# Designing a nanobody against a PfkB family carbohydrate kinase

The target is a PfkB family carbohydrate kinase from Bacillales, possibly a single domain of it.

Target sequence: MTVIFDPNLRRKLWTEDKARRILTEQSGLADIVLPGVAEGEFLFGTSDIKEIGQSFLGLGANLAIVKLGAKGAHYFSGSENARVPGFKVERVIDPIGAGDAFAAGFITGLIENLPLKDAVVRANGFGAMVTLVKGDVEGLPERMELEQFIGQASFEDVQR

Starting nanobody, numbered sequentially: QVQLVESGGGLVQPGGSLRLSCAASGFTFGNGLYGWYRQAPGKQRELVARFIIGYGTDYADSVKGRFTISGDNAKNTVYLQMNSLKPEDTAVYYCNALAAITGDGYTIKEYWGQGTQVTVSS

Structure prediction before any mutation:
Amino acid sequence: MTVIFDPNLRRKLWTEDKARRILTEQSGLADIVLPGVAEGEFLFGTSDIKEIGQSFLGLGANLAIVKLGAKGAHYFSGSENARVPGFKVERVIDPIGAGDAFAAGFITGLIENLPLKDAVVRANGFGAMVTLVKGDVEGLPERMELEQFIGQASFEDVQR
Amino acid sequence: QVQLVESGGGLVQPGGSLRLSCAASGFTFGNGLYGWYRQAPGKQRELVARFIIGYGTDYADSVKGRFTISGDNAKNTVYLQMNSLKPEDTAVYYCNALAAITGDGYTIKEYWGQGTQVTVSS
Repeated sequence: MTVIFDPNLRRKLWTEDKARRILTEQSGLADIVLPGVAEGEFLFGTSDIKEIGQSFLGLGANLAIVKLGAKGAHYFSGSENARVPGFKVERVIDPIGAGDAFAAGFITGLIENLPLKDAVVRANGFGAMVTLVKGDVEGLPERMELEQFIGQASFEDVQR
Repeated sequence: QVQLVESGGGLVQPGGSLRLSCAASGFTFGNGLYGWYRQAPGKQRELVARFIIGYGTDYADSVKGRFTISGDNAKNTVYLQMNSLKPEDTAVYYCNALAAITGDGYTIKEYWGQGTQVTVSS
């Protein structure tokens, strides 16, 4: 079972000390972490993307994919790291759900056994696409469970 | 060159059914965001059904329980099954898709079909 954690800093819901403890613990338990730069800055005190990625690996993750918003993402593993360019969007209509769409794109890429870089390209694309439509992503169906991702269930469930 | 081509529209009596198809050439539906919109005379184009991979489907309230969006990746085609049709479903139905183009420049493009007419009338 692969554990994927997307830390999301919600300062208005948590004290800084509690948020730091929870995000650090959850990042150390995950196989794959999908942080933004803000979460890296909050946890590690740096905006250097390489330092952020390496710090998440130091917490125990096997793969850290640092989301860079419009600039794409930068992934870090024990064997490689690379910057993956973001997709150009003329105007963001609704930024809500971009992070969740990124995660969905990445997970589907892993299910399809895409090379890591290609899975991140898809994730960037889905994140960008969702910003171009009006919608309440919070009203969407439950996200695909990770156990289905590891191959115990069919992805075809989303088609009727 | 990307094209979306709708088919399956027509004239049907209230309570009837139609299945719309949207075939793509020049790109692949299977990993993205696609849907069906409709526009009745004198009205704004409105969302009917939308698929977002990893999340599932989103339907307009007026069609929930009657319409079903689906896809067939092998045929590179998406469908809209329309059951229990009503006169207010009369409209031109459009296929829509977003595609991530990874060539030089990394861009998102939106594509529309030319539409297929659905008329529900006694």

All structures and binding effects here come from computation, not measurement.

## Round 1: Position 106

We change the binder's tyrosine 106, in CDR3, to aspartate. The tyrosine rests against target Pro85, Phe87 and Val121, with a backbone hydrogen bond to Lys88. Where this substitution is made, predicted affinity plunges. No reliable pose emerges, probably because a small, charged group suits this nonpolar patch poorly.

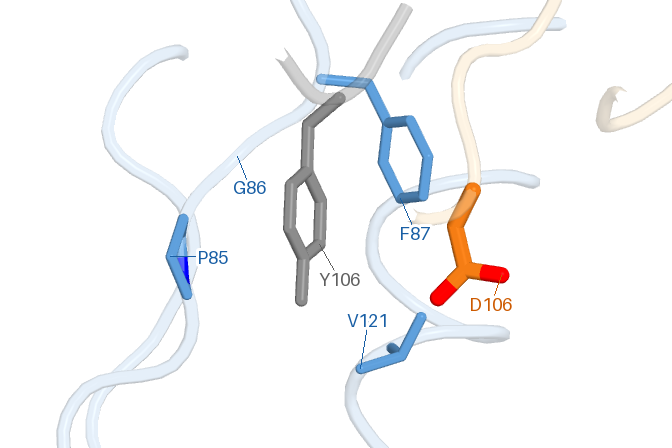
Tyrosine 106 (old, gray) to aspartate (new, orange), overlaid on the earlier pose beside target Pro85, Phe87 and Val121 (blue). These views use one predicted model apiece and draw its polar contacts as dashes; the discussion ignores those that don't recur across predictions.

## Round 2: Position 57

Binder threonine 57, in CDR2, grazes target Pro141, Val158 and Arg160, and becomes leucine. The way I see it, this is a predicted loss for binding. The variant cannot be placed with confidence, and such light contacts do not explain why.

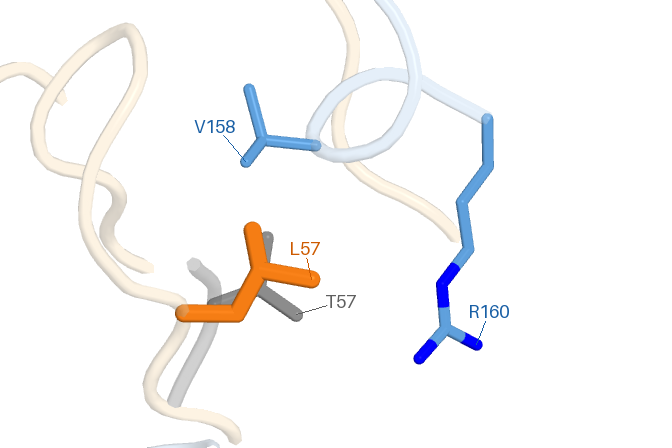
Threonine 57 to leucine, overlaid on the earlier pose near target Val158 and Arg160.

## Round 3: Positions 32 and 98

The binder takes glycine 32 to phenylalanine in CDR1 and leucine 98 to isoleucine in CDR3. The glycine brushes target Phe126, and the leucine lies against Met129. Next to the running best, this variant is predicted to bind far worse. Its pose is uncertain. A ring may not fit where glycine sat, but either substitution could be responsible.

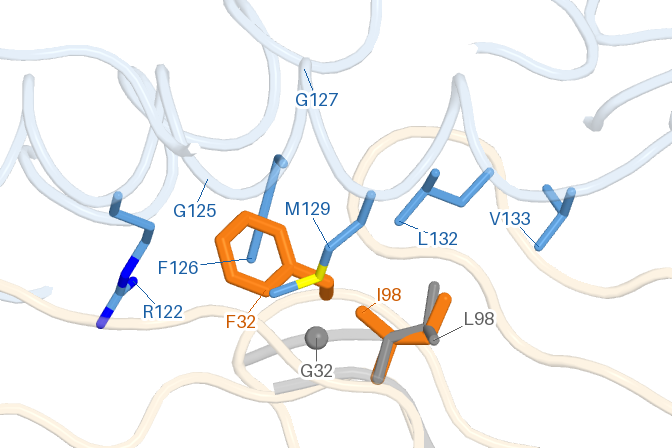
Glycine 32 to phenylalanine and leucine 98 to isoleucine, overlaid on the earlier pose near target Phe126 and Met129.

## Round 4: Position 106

__Your task__. Starting at the line above that holds "## Round 2: Position 57", repeat every line exactly down to and including the line that holds "The binder takes", then stop. Do not carry over any pictures.

__Task solution__.
## Round 2: Position 57

Binder threonine 57, in CDR2, grazes target Pro141, Val158 and Arg160, and becomes leucine. The way I see it, this is a predicted loss for binding. The variant cannot be placed with confidence, and such light contacts do not explain why.

Threonine 57 to leucine, overlaid on the earlier pose near target Val158 and Arg160.

## Round 3: Positions 32 and 98

The binder takes glycine 32 to phenylalanine in CDR1 and leucine 98 to isoleucine in CDR3. The glycine brushes target Phe126, and the leucine lies against Met129. Next to the running best, this variant is predicted to bind far worse. Its pose is uncertain. A ring may not fit where glycine sat, but either substitution could be responsible.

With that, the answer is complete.